[PROBLEM TO WORK ON] Only the lines holding "model" are wanted. Copy every one from the records below.

━━━━━ DATA PROVIDED

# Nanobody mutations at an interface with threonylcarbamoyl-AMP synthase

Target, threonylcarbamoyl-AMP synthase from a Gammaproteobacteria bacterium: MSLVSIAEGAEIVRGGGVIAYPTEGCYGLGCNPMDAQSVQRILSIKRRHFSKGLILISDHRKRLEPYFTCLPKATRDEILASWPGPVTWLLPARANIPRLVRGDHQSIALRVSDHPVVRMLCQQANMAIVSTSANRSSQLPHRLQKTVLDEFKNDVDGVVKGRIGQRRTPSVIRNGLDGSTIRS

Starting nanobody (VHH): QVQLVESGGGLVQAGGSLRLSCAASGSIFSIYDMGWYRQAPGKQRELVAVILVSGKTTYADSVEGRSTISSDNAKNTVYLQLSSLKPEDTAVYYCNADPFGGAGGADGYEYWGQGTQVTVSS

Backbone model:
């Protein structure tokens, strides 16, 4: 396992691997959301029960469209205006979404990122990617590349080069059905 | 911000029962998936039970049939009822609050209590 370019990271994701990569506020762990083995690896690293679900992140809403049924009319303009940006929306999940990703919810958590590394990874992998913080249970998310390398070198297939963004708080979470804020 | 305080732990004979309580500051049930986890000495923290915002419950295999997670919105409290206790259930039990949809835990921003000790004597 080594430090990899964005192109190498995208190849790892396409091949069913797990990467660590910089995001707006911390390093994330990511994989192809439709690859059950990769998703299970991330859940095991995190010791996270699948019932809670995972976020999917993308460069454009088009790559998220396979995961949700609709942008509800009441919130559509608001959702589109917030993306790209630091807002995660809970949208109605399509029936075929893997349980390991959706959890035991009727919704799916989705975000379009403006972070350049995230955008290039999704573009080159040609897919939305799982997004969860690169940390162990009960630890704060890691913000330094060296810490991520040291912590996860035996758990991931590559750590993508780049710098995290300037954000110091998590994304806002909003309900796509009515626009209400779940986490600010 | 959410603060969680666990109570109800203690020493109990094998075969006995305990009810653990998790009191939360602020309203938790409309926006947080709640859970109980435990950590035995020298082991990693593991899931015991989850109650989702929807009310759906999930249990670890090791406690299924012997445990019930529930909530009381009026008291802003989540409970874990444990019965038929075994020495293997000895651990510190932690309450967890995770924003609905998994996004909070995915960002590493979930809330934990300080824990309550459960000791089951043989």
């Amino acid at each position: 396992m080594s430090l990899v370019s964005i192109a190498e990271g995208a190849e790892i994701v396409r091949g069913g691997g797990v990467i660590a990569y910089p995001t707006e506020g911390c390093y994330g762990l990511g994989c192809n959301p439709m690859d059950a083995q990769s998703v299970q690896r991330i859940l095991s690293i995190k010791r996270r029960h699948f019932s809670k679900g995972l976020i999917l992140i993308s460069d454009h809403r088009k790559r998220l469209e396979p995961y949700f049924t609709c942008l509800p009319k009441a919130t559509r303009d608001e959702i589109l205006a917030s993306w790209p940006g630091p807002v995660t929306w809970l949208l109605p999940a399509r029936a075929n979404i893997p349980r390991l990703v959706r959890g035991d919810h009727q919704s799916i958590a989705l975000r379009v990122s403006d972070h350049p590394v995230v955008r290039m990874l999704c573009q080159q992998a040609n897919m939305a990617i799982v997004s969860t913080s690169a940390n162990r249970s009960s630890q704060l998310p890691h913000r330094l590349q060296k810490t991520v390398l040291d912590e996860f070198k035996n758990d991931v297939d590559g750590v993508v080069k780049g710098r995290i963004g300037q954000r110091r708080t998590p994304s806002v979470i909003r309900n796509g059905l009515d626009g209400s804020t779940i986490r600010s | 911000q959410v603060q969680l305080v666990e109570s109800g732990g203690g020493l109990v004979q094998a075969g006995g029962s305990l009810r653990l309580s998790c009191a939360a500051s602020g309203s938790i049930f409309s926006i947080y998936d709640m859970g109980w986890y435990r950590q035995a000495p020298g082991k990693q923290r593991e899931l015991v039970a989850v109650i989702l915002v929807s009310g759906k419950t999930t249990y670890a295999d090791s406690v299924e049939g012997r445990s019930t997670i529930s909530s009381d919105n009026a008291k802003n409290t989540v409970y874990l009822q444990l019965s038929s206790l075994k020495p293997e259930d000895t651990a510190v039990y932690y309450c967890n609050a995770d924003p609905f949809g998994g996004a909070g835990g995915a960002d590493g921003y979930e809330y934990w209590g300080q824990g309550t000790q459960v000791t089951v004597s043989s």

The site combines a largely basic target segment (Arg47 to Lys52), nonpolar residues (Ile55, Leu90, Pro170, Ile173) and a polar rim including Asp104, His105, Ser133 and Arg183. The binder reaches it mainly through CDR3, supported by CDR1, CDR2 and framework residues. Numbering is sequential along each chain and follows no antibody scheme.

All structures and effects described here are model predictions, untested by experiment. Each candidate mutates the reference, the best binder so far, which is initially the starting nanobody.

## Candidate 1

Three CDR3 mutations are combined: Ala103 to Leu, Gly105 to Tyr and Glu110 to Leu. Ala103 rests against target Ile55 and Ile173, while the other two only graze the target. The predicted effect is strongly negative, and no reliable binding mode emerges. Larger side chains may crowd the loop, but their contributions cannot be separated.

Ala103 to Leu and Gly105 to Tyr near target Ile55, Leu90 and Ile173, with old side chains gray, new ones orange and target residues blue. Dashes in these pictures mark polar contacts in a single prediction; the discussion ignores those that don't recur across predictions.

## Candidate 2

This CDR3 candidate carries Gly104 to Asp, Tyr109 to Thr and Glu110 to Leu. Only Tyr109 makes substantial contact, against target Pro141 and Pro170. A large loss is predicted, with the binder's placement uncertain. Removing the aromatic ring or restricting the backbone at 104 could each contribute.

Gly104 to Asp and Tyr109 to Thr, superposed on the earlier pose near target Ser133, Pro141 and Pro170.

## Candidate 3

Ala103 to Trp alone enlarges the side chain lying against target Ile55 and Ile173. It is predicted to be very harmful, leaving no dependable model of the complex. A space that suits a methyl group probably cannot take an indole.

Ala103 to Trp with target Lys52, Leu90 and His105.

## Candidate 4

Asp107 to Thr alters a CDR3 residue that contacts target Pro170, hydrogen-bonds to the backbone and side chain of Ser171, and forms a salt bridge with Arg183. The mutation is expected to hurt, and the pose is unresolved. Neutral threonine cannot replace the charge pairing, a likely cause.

━━━━━━━━━━

[RESPONSE BOX]
Backbone model:
All structures and effects described here are model predictions, untested by experiment. Each candidate mutates the reference, the best binder so far, which is initially the starting nanobody.
Ala103 to Trp alone enlarges the side chain lying against target Ile55 and Ile173. It is predicted to be very harmful, leaving no dependable model of the complex. A space that suits a methyl group probably cannot take an indole.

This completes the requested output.